With respect to Cedar, and I think the world of you, Cedar, a parent can actually get out a car and not realize their own child is in the car seat. It sounds crazy, yes, but it can happen.

The woman who was the bank officer never thought about her child being in the car seat because she was running on automatic pilot and figured she had dropped her child off at the daycare -- something she did every day.

The look on that mother's face was tragic and it is one I will never forget (and I have seen a lot of remorseful faces in court houses).

It was easy for us to say "how the hell could a mother forget her own child?!?!?" but, believe me, such things can happen. The child was sleeping in her car seat and, well, life happens.
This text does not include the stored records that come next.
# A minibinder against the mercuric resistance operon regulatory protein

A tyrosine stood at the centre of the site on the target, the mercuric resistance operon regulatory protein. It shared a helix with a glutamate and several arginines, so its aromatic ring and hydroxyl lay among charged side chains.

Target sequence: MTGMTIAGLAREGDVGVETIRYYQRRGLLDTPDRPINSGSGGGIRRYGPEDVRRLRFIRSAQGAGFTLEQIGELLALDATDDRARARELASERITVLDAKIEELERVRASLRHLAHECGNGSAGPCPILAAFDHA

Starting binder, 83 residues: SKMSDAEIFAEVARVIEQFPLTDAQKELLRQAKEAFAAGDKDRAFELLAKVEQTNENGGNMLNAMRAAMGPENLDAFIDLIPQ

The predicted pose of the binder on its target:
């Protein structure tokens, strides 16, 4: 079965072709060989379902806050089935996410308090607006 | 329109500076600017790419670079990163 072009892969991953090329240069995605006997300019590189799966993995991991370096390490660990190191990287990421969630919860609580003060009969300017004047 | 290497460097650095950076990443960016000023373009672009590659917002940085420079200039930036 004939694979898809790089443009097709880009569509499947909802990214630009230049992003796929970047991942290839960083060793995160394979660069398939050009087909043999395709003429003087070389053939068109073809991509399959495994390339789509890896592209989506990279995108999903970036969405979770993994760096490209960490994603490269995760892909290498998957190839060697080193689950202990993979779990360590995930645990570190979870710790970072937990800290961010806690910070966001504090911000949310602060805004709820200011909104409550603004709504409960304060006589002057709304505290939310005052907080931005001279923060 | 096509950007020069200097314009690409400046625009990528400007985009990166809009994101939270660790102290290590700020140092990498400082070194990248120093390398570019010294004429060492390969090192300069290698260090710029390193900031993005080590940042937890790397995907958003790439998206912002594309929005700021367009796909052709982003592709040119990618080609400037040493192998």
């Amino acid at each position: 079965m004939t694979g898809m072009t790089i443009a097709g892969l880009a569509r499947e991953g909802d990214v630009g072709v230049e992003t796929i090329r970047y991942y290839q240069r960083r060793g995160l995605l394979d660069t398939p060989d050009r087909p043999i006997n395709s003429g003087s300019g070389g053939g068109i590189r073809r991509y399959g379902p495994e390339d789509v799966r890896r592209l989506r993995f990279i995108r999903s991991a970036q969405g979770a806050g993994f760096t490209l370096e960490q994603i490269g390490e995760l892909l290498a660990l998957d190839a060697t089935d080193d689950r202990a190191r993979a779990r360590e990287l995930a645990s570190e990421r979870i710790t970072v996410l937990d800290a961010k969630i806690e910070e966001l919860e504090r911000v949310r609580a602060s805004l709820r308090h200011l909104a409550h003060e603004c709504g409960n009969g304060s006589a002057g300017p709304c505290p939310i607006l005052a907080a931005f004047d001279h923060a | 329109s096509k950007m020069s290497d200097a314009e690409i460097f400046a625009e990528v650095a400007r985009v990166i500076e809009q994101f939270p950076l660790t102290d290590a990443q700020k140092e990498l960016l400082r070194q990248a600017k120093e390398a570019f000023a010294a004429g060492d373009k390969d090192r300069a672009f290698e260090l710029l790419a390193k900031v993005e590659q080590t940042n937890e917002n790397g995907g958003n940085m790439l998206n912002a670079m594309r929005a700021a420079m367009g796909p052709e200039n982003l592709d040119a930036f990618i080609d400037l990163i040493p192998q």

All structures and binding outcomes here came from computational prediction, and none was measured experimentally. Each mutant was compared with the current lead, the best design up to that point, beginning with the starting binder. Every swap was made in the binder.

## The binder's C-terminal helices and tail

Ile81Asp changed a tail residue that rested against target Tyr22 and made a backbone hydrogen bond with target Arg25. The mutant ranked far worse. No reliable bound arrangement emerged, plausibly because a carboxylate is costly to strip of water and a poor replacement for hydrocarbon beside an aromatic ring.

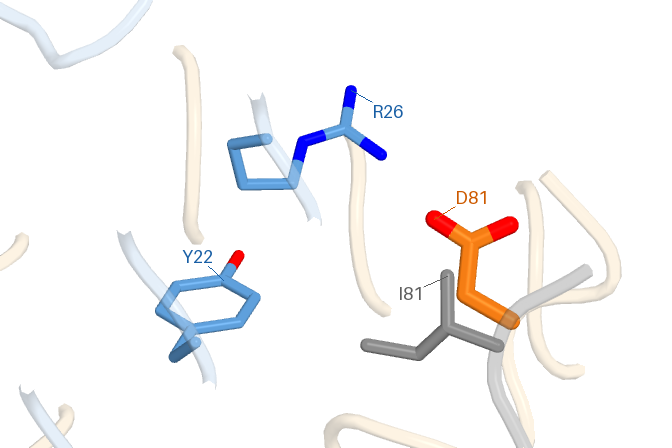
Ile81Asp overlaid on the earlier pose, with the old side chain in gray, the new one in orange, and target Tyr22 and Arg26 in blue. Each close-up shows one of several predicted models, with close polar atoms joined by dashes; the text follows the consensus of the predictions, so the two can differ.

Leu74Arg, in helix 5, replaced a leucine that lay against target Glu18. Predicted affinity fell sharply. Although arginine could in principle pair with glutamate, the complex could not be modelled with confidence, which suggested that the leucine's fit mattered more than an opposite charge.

I guarantee you that mother has not had a peaceful day since....

Land of shimp said...

It wasn't long after I logged off that I realized my confusion about the ages was groundless. The older child is a two-year-old, right? Oh God, how horrible. The poor thing stands a chance of remembering that :-(

Russel, for my part, I'm not talking about someone who forgot their child was in the backseat. As horrifying as that is, I think it can happen. I think part of the strong reaction people have is a fear-based response because of how desperately we all want to believe it can't happen, but it can.

I'm very lucky in that it never happened to me, but overly tired, overly extended people do function on auto-pilot.
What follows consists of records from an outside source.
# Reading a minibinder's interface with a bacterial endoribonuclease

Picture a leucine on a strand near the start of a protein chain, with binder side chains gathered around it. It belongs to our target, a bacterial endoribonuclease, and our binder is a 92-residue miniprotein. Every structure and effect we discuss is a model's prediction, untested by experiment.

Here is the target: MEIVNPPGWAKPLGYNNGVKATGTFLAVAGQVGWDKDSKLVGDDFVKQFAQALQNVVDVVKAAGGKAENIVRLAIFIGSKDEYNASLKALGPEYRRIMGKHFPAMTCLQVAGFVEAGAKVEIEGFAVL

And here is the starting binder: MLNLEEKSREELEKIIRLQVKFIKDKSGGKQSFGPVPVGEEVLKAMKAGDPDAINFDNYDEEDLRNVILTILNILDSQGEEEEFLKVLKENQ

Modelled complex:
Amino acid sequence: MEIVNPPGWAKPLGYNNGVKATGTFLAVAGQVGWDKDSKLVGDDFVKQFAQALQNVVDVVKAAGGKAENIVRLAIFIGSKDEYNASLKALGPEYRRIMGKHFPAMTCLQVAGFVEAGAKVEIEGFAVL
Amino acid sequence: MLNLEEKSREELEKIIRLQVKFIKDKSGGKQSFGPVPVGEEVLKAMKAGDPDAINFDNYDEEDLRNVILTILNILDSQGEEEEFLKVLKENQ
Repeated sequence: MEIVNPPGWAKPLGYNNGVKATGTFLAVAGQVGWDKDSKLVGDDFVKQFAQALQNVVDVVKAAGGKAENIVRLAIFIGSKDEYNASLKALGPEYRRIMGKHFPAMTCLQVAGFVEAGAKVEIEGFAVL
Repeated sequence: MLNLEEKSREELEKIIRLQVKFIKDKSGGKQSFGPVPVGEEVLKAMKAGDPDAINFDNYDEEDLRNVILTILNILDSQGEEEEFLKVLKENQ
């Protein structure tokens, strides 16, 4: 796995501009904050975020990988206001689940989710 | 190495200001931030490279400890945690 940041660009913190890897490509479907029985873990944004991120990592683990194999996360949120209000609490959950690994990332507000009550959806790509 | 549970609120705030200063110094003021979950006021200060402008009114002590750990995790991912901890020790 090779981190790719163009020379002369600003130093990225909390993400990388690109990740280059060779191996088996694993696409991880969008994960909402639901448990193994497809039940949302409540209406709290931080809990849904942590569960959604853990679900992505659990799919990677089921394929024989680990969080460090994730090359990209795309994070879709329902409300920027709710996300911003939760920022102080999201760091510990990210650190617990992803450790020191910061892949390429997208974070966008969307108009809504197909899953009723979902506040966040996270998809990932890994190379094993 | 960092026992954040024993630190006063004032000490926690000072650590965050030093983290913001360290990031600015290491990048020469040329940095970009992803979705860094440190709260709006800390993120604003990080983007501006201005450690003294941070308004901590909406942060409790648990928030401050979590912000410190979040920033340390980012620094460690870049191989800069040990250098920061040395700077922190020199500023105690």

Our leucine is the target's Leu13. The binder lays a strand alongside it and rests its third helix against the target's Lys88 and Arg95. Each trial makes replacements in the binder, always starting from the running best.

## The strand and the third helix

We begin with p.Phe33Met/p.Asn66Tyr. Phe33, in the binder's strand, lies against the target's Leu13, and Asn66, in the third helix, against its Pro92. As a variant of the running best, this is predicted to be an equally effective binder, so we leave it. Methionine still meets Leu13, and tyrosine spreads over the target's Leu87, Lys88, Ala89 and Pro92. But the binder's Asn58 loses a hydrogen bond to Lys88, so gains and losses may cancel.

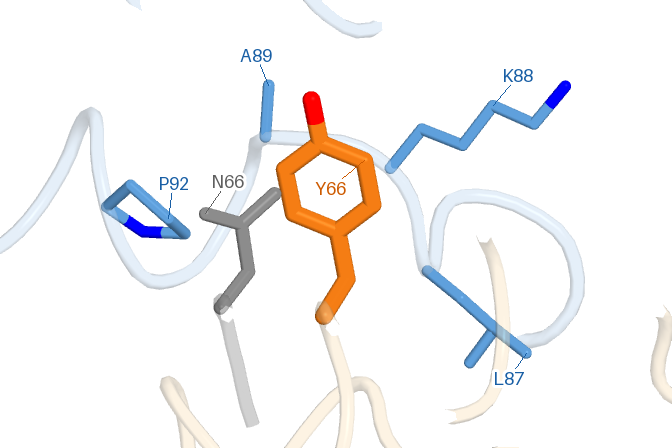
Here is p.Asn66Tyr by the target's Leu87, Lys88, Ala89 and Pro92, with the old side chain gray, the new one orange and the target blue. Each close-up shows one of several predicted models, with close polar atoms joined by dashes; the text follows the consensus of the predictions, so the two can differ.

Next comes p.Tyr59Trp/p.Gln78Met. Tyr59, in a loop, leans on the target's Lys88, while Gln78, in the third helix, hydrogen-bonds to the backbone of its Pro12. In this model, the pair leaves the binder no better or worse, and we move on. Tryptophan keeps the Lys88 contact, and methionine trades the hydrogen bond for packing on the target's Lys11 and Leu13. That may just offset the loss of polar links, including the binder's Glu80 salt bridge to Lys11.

This might not be comparable to most people -- and it truly isn't but it's just illustrative of how occasionally auto-pilot kicks in, and it endangers people -- about two weeks ago I made some oatmeal on my gas stove in the morning. When I went to make dinner that night, I discovered to my absolute horror that I'd left the burner on very, very low. Nothing terrible happened, I just thanked the universe for my good luck in not having anything tragic happen, and reminded myself to be more careful.

Here's the thing -- when I was twelve-years-old, I was actually in a house fire, I awoke to our house in flames. I wasn't injured at all, but I have a fear of house fires. But I two weeks ago I did something that frequently results in one.
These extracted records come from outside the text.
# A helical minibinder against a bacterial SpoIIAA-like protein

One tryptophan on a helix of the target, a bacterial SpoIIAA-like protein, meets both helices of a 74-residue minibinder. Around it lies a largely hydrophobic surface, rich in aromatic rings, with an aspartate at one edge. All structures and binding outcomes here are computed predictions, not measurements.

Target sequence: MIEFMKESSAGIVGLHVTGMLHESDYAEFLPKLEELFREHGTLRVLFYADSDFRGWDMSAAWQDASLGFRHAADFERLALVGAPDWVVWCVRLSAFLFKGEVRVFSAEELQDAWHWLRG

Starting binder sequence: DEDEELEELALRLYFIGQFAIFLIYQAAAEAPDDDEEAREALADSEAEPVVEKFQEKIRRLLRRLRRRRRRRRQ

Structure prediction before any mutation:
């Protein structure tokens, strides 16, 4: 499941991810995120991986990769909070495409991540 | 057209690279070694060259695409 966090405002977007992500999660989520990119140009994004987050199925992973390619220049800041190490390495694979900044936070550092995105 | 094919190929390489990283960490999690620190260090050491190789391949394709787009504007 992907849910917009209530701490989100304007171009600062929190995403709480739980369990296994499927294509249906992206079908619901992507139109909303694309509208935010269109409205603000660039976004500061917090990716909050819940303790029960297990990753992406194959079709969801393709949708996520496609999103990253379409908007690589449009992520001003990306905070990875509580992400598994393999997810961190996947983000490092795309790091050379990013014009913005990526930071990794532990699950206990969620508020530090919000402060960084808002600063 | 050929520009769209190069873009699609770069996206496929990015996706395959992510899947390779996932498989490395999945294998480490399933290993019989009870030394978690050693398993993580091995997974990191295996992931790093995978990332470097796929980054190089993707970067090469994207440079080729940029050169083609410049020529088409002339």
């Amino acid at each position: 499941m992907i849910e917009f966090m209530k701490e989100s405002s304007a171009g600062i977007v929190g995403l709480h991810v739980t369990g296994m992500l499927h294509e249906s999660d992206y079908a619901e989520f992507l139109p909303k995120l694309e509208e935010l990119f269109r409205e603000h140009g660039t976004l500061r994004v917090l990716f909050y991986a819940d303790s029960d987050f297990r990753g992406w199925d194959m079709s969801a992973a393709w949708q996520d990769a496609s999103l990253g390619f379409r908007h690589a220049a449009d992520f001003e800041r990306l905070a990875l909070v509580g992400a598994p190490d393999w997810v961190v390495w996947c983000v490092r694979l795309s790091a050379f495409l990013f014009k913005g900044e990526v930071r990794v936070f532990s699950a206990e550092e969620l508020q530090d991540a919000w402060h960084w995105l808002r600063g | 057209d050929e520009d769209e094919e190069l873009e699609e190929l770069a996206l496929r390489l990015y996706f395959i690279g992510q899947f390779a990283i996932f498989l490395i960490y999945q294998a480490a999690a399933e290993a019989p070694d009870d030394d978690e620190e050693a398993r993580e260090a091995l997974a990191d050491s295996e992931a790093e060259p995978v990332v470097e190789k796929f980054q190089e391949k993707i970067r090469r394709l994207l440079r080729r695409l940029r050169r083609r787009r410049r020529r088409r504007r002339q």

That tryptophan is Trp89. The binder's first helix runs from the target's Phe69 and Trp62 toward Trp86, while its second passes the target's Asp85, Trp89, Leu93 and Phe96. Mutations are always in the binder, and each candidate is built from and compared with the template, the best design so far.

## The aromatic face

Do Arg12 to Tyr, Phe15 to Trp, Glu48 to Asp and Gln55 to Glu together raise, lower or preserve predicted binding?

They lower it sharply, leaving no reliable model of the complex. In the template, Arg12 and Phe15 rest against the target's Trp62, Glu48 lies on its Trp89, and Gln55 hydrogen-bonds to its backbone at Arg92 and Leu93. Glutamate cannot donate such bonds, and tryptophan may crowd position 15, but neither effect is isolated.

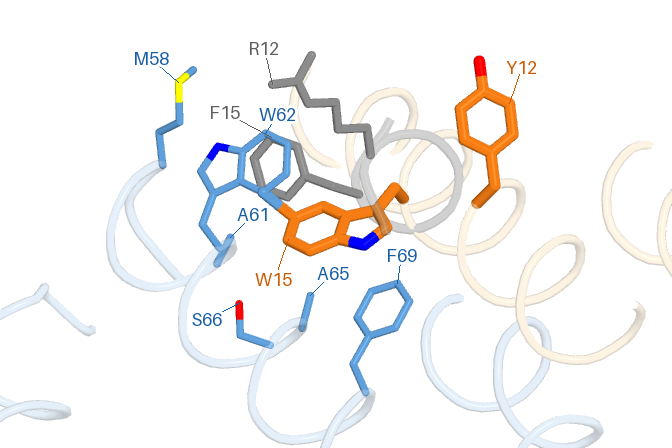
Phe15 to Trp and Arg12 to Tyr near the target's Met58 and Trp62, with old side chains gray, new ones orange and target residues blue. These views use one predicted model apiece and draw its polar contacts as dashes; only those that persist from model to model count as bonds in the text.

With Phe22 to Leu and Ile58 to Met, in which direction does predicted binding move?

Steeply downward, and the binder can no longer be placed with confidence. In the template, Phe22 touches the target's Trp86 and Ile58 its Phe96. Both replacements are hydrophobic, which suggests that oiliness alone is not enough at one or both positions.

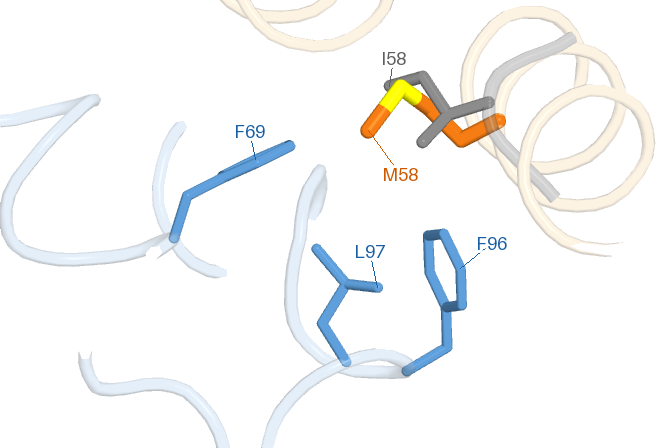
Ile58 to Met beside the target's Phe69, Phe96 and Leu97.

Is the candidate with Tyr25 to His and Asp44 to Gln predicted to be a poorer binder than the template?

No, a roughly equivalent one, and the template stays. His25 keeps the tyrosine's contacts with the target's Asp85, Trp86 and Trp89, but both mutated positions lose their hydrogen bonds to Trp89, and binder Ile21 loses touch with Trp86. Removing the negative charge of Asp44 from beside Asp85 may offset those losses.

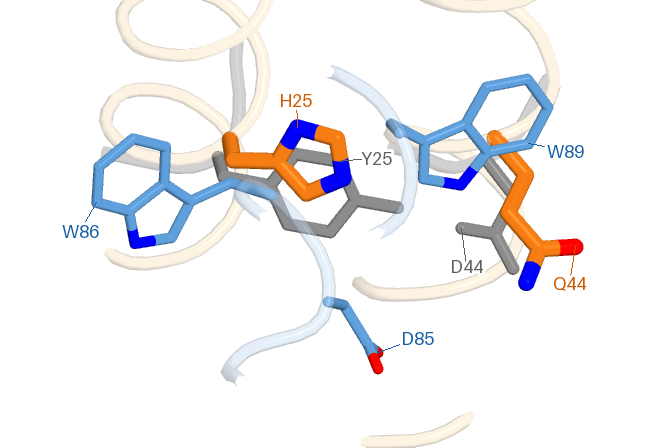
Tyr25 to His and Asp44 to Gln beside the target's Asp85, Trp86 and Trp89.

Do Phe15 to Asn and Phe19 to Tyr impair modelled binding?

My son is eighteen, and I was racking my brain trying to remember if I'd ever done anything even vaguely like that. In all honesty, no. Nothing like forgetting my son happened. But I can recall when he was six weeks old and I was dead tired forgetting a whole host of things not related to him. Being out and forgetting entirely to go to the grocery store, for instance. Then getting home and realizing, "Oh yeah, we've basically haven't a morsel in the house." and having to head right back out.

Sleep deprivation in particular can just kick a person's butt. So I do agree with you, Russel.

It's just that this guy's case doesn't have anything to do with that. He didn't forget. He wanted to behave as if he didn't have the responsibility of two children. He made a conscious choice.

Nancy said...

Send him to that sheriff in Texas who makes the prisoners work, and live without any amenities such as air conditioning. Let him be a guest for several years.

No charges filed??

lovelyprism said...

He had money for beer, but not enough for a babysitter? That's just wrong on so many levels. I think he should be locked in the car for several days.

A.M. said...

I am disgusted with people who don't take their parenting responsibility seriously. These kids without a doubt should now be closely monitored.

As a parent, I hope this man is forced into parenting classes, and into a detox program ASAP. Then he should loose his rights. The decisions aren't up to me. I try not to judge people, but I was in Chilliwack just a little ways from Abbotsford and I know how unbearable it was. Poor babies. Thank God they are okay.

A.M. said...

I am disgusted with people who don't take their parenting responsibility seriously. These kids without a doubt should now be closely monitored.

As a parent, I hope this man is forced into parenting classes, and into a detox program ASAP. Then he should loose his rights. The decisions aren't up to me. I try not to judge people, but I was in Chilliwack just a little ways from Abbotsford and I know how unbearable it was. Poor babies. Thank God they are okay.